Kiwibank's Bruce Thompson says its electronic Free Up account has no transaction fees if customers need to use a branch from time to time.

If you have a home loan and/or a deposit with a total value of more than $50,000 at the National Bank, you're eligible for a Thoroughbred Benefits account, which includes all transactions for a flat fee of $5 per month.

ANZ's Wayne Besant says if you have a relationship with your bank that involves a large amount of money, such as a mortgage, term deposits and/or a significant savings balance, ask for the best available deal. These requests are assessed on a case- by-case basis, he says, and may not apply to everyone.

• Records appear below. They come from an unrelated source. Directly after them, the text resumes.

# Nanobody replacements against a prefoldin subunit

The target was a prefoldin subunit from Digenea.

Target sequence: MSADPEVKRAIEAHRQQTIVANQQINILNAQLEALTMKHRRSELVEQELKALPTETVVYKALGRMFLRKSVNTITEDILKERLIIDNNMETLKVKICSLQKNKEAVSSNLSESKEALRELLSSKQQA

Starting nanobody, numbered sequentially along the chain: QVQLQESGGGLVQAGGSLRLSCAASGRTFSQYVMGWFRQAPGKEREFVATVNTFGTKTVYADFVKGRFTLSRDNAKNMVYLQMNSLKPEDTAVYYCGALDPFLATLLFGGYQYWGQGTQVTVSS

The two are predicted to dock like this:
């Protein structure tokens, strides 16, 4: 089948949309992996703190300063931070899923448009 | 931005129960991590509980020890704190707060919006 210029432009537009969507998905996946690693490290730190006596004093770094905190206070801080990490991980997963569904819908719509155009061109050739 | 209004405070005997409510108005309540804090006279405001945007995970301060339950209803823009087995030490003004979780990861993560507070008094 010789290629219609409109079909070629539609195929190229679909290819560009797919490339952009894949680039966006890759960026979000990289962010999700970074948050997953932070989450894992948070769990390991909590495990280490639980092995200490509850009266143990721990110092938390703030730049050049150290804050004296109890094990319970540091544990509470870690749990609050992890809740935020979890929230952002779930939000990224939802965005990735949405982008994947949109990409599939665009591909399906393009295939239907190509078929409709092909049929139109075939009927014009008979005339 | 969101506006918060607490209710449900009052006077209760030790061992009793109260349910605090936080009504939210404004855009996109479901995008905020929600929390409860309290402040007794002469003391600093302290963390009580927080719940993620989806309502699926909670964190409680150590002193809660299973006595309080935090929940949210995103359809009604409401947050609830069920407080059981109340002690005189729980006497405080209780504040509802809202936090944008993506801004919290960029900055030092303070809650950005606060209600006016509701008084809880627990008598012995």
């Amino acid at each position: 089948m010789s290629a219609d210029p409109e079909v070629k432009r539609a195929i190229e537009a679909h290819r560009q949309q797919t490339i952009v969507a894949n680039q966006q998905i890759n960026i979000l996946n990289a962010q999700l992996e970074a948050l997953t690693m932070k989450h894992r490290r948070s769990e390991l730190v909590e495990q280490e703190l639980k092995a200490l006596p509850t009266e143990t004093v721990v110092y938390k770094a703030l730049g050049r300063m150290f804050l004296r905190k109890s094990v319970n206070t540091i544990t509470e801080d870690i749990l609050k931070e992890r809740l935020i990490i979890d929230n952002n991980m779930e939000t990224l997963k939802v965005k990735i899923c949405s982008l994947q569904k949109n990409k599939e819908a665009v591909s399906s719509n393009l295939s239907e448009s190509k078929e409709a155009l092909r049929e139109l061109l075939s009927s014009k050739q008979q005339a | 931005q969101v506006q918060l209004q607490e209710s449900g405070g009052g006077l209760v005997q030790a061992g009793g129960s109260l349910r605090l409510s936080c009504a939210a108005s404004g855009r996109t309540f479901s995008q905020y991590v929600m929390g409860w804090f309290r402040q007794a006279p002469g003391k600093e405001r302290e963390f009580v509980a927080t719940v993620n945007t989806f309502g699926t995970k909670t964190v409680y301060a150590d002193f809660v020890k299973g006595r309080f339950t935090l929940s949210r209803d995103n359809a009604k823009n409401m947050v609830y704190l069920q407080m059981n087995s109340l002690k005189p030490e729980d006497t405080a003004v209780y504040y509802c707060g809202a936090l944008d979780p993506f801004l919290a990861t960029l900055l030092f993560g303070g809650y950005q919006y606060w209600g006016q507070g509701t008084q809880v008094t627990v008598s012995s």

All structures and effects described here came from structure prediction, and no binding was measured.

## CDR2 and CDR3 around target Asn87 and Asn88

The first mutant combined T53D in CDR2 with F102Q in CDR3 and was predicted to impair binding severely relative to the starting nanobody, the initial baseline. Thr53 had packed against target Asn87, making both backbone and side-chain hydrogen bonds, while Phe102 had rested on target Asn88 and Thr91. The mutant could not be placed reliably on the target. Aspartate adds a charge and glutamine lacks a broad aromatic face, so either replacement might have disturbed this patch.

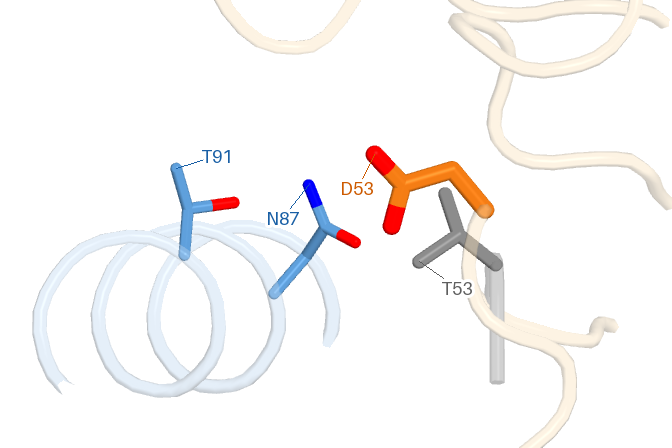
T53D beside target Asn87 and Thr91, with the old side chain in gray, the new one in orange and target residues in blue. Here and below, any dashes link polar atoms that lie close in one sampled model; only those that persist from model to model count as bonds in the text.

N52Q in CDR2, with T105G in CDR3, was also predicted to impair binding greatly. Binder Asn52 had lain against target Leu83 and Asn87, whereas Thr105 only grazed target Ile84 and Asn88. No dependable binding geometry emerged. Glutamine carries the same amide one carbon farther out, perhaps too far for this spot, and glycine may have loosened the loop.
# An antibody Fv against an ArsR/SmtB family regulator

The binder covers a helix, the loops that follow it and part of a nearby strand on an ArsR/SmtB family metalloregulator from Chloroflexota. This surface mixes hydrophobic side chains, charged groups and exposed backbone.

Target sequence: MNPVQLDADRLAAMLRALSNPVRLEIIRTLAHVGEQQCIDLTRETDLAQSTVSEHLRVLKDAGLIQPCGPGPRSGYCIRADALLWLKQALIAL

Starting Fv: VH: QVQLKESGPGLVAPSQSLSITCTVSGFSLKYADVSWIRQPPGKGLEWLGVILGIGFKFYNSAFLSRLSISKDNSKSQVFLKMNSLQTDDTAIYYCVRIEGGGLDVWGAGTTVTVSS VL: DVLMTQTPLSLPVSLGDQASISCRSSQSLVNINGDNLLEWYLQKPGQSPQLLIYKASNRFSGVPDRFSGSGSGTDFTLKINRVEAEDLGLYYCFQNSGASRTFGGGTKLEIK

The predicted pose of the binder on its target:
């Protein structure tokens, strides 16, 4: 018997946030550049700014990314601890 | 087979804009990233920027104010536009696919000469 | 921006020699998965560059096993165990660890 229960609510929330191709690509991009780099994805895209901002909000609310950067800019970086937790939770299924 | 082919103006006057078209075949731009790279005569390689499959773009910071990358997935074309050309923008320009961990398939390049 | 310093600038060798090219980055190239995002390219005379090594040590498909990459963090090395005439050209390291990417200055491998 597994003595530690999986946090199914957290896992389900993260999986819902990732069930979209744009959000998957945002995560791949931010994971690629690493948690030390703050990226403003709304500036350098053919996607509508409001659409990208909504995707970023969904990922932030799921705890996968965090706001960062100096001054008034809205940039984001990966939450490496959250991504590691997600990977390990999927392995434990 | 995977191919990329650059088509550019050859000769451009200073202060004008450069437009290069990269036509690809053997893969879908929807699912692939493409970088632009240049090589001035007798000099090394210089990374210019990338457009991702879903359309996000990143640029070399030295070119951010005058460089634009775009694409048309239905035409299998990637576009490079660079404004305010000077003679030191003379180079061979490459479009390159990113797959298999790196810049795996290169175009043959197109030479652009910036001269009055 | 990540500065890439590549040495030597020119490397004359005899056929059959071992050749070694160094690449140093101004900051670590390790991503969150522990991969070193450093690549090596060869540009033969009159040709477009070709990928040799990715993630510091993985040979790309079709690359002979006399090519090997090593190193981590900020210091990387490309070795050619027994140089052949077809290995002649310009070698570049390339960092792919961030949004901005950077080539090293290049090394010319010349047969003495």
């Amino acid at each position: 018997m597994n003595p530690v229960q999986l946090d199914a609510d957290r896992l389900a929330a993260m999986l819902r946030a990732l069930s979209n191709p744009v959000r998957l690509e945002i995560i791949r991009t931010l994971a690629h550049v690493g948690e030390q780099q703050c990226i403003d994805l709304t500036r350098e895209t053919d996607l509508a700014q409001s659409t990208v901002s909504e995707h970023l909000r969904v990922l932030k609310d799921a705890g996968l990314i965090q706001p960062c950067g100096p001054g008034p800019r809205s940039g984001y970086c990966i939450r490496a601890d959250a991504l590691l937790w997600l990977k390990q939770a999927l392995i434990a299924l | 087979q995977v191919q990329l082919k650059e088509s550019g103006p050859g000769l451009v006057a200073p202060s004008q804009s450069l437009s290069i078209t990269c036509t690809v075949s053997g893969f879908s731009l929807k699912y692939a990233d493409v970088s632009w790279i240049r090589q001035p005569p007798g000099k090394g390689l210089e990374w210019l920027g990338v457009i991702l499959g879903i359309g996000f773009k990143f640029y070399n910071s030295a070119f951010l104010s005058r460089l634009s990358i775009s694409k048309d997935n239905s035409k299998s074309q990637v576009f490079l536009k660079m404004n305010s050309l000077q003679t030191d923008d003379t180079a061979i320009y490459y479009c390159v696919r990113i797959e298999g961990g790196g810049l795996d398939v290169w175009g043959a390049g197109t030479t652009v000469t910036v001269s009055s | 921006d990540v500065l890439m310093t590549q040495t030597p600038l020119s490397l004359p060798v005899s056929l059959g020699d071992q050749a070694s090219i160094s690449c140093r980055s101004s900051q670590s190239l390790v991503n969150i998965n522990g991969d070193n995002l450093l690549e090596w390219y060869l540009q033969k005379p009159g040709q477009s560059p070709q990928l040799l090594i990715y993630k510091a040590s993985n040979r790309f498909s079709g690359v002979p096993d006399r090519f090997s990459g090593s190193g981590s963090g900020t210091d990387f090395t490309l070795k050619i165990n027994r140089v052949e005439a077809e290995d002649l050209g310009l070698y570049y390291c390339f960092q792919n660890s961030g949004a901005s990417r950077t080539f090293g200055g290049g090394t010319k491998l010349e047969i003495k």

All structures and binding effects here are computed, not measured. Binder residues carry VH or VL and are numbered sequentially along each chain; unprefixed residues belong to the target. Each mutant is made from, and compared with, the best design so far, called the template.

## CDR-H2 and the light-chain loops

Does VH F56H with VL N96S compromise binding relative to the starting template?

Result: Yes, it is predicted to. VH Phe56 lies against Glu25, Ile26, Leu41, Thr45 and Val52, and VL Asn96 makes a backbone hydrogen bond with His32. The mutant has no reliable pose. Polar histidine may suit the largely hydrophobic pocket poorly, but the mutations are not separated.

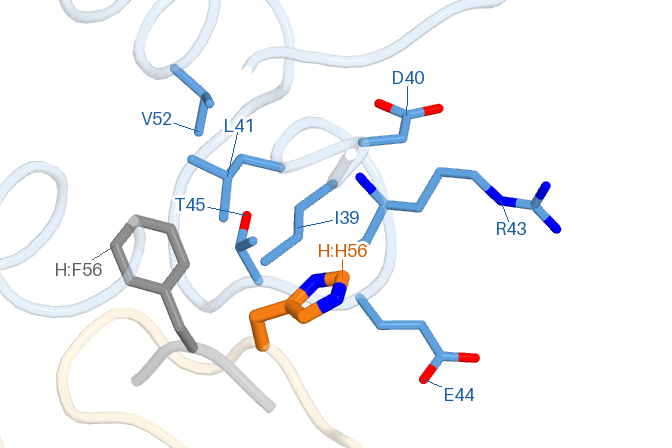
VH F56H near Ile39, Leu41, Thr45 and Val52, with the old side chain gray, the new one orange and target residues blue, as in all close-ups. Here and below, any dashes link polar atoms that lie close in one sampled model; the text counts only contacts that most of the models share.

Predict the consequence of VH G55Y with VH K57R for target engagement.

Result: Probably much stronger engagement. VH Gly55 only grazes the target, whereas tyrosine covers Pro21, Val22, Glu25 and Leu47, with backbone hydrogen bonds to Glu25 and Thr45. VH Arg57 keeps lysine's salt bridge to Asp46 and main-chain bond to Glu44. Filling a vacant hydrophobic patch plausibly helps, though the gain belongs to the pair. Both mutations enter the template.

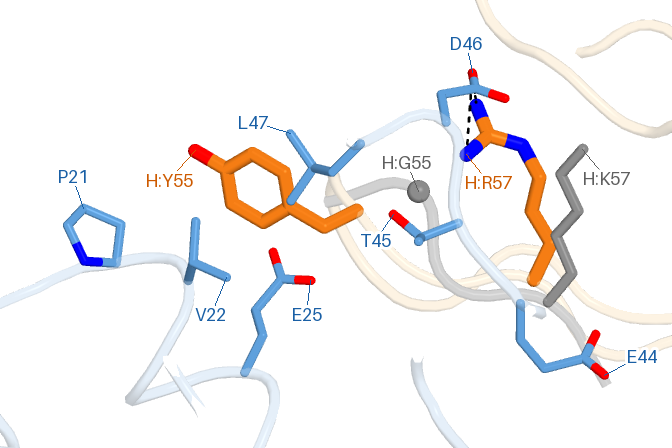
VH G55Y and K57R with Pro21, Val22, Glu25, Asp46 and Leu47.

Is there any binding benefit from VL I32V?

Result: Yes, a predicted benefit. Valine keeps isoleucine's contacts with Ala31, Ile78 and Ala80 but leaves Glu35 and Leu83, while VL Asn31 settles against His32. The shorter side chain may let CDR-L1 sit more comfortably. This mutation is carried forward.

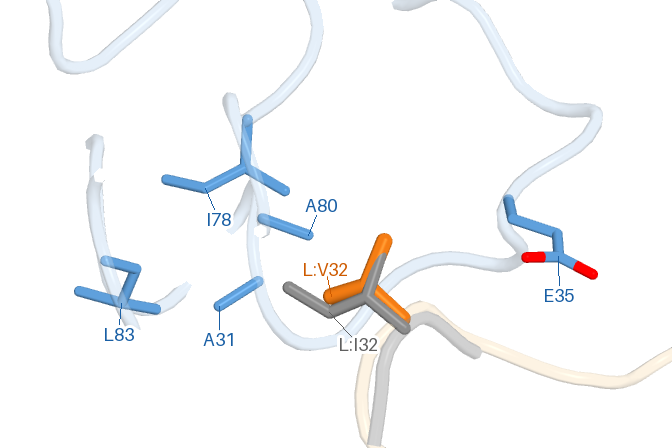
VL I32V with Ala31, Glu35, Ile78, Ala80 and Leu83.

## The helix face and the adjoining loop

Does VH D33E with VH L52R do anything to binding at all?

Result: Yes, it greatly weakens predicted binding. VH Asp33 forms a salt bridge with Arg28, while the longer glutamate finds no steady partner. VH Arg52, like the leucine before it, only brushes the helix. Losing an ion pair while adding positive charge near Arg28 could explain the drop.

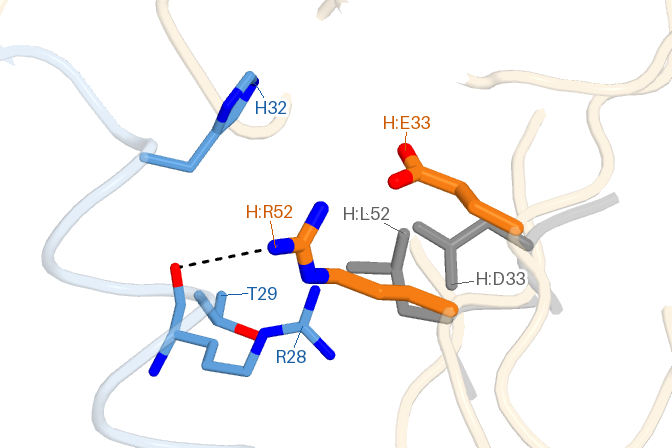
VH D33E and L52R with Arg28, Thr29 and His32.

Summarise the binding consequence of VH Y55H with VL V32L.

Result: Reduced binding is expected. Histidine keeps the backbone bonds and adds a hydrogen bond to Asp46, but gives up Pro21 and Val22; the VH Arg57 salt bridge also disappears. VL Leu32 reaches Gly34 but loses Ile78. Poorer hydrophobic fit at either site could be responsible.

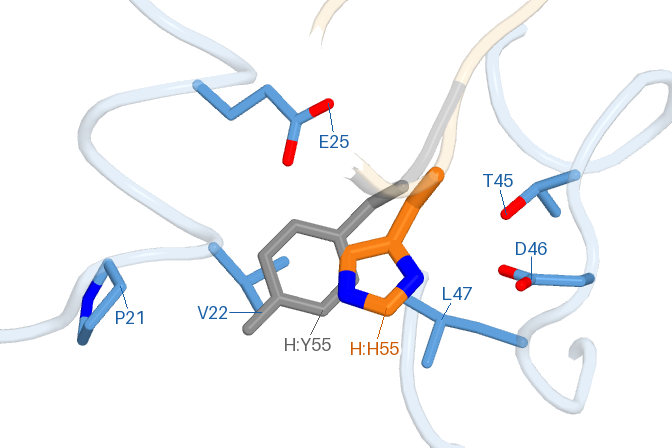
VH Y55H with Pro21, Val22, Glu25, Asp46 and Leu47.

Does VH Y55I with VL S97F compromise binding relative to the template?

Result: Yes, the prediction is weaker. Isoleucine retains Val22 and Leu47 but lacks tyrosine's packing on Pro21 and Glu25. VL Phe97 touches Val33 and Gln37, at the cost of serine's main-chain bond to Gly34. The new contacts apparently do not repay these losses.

What is it costing you a month to do your banking? asks Tripe.

Be willing to take an interest in looking after your own affairs, he advises. "That's the challenge that is all too often ignored."

* CASE STUDY

Fatima Advic has been an ANZ bank customer for eight years, since moving to New Zealand from Bosnia.

She owns her own home, and has a mortgage, credit cards and savings accounts with ANZ.

She recently calculated her total bank fees and found she was paying $400 a year.

Avdic decided it was the time the bank recognised the value of her business, and asked her personal banker to waive all fees on her accounts.

Now she pays no bank fees.

"People need to be willing to spend time sorting this out with their bank, it won't happen by itself." If a bank isn't prepared to be flexible on fees, Avdic recommends shopping around.